─── Data provided
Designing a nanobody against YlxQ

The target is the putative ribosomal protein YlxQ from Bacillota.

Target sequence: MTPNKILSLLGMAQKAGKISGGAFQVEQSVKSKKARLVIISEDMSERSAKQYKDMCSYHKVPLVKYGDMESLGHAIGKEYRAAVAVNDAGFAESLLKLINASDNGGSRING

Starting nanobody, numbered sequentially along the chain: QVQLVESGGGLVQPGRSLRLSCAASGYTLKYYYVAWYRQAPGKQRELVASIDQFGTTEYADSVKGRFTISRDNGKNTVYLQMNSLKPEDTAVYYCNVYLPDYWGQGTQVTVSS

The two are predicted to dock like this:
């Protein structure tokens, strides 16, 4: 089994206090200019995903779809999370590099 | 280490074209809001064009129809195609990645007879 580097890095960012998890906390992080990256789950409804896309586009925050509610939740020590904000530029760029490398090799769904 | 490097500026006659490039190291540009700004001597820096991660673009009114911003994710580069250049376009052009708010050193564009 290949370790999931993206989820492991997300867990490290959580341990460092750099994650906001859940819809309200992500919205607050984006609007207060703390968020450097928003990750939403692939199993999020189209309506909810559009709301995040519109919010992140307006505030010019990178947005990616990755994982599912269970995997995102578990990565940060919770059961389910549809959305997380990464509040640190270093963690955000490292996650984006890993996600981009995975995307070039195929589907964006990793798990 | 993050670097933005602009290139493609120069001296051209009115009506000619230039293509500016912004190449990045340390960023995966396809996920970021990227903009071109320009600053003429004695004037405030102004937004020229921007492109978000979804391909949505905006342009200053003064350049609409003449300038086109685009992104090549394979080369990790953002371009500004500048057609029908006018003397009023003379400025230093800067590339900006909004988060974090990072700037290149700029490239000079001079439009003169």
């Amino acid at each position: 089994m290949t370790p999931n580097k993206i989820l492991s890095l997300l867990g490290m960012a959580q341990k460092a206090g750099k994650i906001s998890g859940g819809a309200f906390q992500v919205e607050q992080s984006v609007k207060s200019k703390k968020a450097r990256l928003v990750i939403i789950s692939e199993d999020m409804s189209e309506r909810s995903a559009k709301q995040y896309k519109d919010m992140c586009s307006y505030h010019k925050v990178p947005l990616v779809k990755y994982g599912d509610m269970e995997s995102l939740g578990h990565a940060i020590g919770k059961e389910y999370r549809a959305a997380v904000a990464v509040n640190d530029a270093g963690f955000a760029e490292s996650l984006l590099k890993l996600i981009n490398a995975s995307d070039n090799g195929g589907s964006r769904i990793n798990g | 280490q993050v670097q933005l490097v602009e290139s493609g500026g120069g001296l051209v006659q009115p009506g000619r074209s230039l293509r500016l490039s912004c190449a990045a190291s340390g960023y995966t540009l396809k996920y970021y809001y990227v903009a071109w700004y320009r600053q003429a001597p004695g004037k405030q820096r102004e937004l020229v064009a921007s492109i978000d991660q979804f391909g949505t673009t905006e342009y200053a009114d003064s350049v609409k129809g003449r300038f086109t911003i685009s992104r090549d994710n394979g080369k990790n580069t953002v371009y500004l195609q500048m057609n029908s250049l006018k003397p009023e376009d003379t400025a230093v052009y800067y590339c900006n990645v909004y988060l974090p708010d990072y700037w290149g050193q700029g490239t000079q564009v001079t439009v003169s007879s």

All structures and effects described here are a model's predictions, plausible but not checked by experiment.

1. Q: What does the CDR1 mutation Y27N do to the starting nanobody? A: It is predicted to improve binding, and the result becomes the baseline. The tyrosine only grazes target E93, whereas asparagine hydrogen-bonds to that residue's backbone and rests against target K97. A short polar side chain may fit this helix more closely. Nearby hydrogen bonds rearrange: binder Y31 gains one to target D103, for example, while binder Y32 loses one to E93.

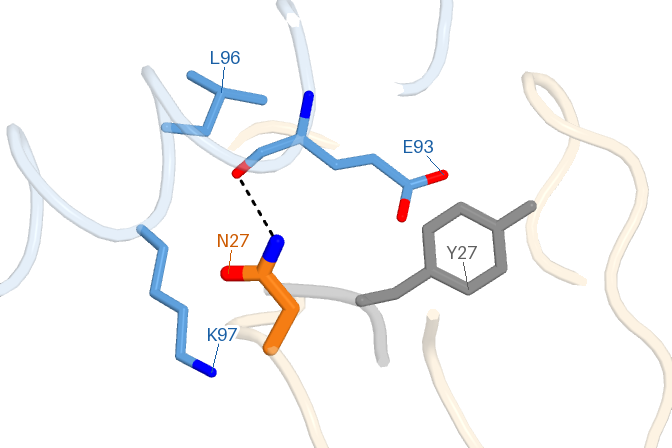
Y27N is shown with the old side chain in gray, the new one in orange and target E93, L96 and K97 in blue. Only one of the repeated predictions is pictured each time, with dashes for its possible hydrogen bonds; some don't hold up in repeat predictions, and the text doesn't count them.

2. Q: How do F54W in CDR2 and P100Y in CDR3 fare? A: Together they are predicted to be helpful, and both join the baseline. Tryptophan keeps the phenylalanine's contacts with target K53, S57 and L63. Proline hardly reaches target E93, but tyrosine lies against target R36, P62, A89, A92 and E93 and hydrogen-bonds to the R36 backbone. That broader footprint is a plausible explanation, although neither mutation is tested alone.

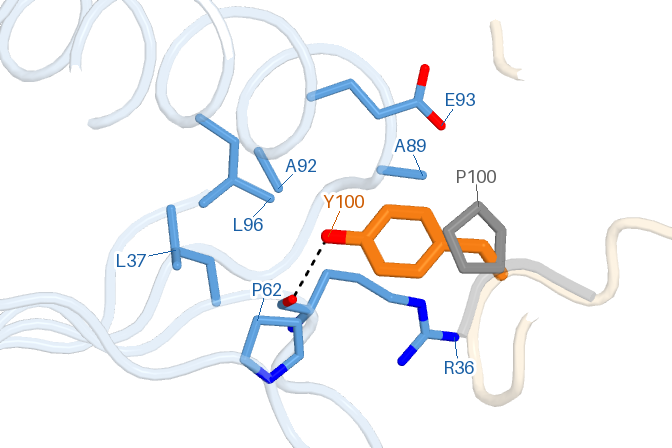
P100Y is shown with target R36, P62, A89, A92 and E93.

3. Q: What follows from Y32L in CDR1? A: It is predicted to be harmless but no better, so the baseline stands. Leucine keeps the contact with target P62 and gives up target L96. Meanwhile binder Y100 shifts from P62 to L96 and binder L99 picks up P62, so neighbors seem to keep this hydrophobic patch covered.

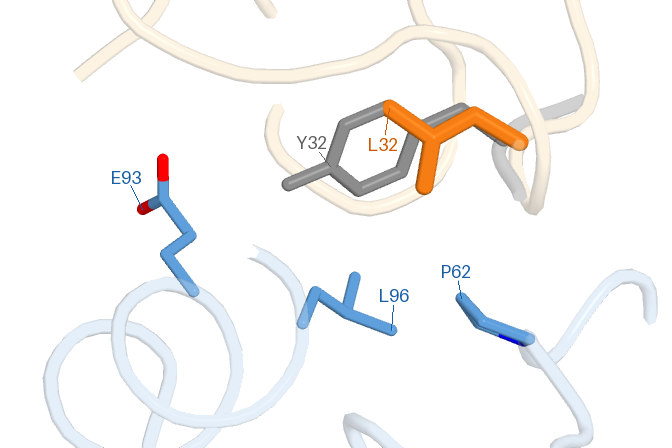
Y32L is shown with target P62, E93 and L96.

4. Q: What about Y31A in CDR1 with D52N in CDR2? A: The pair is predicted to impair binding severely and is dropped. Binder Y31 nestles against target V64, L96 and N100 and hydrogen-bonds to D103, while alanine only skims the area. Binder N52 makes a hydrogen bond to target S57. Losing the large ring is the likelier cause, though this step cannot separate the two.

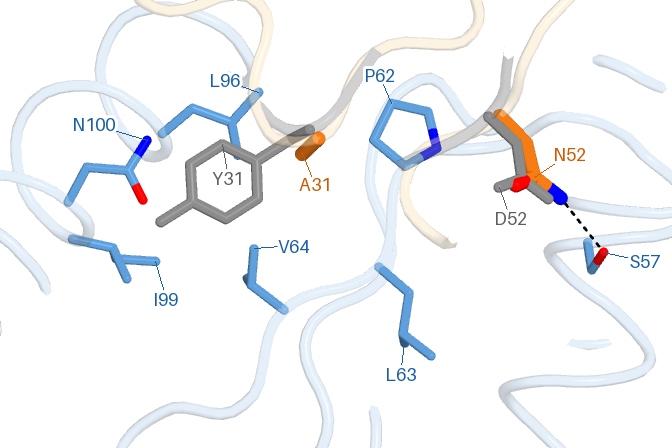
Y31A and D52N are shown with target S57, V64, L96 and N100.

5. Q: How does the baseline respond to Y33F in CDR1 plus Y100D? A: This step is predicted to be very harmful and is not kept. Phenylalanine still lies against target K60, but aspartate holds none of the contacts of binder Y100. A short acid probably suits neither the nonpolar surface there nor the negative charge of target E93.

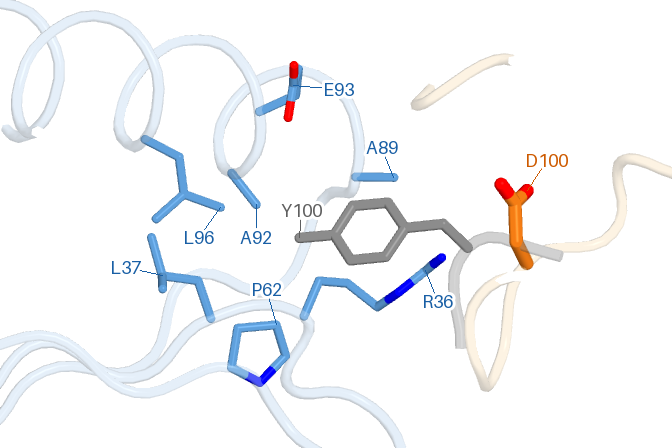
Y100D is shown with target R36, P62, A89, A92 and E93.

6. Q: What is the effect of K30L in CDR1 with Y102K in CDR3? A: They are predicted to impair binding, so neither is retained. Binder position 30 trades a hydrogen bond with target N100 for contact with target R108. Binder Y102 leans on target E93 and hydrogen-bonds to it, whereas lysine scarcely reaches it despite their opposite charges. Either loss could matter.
──────
Problem statement —
Leave the pictures out, and copy exactly each line from the one containing "P100Y is shown" through the final line of the data.

Answer for the task —
P100Y is shown with target R36, P62, A89, A92 and E93.

3. Q: What follows from Y32L in CDR1? A: It is predicted to be harmless but no better, so the baseline stands. Leucine keeps the contact with target P62 and gives up target L96. Meanwhile binder Y100 shifts from P62 to L96 and binder L99 picks up P62, so neighbors seem to keep this hydrophobic patch covered.

Y32L is shown with target P62, E93 and L96.

4. Q: What about Y31A in CDR1 with D52N in CDR2? A: The pair is predicted to impair binding severely and is dropped. Binder Y31 nestles against target V64, L96 and N100 and hydrogen-bonds to D103, while alanine only skims the area. Binder N52 makes a hydrogen bond to target S57. Losing the large ring is the likelier cause, though this step cannot separate the two.

Y31A and D52N are shown with target S57, V64, L96 and N100.

5. Q: How does the baseline respond to Y33F in CDR1 plus Y100D? A: This step is predicted to be very harmful and is not kept. Phenylalanine still lies against target K60, but aspartate holds none of the contacts of binder Y100. A short acid probably suits neither the nonpolar surface there nor the negative charge of target E93.

Y100D is shown with target R36, P62, A89, A92 and E93.

6. Q: What is the effect of K30L in CDR1 with Y102K in CDR3? A: They are predicted to impair binding, so neither is retained. Binder position 30 trades a hydrogen bond with target N100 for contact with target R108. Binder Y102 leans on target E93 and hydrogen-bonds to it, whereas lysine scarcely reaches it despite their opposite charges. Either loss could matter.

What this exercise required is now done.